Task requirements
Scan the data below and work out how many of its lines contain the word "onto". Give only that number.

Collected data entries:
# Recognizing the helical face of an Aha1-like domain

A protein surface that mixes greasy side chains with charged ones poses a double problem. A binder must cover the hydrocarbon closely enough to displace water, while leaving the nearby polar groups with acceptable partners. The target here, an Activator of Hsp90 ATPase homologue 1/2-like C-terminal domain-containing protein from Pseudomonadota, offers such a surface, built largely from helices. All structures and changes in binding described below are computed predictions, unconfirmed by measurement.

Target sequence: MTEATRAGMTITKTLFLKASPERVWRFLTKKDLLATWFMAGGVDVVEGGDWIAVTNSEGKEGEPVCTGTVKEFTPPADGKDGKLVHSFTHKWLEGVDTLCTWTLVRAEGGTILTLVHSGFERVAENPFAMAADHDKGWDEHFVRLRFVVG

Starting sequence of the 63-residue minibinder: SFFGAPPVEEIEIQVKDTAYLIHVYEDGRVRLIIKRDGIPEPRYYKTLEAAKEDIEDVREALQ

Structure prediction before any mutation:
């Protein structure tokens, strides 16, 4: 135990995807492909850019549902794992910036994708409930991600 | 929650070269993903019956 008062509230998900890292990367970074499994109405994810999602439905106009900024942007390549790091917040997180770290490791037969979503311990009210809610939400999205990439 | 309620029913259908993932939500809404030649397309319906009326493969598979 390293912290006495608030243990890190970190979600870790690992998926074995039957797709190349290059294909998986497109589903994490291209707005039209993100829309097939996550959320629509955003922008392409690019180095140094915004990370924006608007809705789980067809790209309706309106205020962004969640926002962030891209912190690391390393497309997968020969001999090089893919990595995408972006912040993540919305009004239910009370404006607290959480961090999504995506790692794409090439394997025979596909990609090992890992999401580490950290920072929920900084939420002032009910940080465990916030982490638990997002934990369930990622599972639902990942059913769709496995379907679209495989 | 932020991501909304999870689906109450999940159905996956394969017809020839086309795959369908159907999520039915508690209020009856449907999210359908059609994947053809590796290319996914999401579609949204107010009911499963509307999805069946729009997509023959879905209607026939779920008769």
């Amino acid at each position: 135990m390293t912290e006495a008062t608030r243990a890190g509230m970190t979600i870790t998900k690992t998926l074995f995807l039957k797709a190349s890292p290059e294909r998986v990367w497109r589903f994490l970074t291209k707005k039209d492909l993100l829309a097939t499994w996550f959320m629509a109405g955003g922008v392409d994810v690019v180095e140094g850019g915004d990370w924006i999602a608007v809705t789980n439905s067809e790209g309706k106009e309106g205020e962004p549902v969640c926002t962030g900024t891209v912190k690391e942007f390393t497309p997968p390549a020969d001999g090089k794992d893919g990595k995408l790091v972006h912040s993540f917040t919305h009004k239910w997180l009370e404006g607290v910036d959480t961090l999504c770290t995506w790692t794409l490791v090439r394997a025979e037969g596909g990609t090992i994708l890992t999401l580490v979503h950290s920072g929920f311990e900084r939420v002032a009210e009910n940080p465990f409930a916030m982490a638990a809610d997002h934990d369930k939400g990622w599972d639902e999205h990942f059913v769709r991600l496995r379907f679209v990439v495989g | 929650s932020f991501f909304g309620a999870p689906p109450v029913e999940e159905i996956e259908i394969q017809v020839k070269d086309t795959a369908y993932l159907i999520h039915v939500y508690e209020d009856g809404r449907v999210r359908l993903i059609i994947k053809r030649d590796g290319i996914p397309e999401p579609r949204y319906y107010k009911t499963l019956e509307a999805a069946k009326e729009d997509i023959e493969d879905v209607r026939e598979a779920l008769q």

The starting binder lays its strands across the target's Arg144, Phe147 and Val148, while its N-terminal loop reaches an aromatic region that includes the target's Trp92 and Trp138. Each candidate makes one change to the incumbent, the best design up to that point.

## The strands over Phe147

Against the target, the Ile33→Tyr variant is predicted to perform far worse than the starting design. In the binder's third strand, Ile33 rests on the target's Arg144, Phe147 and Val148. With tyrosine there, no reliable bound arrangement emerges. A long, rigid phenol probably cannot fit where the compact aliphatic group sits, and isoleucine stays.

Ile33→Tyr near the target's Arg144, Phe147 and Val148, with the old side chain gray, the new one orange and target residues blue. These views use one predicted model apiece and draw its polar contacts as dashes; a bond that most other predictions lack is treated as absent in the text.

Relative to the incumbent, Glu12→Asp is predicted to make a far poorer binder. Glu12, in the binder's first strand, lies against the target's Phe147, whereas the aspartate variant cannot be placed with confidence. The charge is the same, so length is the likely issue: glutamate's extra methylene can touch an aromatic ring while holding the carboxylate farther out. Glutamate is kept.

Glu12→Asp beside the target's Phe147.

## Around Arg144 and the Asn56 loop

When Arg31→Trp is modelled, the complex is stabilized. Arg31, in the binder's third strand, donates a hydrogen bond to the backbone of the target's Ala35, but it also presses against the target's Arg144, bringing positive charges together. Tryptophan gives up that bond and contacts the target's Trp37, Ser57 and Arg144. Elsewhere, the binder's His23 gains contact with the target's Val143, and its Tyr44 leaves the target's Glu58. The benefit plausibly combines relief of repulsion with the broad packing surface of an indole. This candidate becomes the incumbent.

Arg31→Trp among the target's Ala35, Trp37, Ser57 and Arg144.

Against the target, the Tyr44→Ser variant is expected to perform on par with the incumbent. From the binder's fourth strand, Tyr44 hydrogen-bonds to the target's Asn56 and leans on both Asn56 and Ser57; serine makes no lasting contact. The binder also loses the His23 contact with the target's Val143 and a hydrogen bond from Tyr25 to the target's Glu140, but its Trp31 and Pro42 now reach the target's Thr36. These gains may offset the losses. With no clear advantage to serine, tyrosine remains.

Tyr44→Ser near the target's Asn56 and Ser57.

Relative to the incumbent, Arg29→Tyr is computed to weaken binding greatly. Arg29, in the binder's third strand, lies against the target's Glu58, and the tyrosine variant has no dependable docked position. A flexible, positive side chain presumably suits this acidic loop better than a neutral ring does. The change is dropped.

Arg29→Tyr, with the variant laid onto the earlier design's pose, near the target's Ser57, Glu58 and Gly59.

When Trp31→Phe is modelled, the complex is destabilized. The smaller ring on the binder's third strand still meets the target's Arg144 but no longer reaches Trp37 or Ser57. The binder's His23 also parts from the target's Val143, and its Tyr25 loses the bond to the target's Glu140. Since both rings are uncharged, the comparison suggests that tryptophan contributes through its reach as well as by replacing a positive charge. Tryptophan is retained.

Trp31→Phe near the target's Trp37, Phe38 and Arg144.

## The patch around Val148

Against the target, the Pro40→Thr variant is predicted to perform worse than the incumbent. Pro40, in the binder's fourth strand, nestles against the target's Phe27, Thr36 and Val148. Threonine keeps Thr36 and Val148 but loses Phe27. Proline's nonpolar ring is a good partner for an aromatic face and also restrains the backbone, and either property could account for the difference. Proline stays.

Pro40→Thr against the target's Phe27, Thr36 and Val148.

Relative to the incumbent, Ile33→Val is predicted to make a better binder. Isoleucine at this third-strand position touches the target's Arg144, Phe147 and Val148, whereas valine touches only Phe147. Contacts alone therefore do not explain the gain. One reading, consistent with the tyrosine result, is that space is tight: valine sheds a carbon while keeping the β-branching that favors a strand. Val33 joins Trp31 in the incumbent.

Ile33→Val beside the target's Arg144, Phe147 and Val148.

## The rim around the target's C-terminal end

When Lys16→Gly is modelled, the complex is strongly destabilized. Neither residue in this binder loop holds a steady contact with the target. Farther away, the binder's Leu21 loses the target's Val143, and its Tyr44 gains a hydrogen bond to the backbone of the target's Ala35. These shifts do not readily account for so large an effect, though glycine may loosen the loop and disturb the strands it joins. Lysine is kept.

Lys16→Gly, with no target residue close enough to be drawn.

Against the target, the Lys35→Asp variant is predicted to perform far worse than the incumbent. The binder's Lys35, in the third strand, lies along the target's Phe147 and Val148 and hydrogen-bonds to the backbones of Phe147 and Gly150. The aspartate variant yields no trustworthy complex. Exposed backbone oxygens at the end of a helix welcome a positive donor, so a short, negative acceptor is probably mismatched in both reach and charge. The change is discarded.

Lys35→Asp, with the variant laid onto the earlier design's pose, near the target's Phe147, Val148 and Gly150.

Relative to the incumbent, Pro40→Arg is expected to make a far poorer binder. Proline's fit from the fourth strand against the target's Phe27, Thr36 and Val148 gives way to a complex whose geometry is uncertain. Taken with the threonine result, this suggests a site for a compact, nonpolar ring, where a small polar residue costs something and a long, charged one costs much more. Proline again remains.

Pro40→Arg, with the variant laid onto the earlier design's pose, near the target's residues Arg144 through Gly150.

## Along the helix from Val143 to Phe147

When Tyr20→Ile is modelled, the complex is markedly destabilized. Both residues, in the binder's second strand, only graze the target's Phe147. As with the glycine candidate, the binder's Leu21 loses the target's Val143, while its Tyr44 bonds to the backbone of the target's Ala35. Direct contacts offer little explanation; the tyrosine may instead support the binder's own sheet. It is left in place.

Final answer
3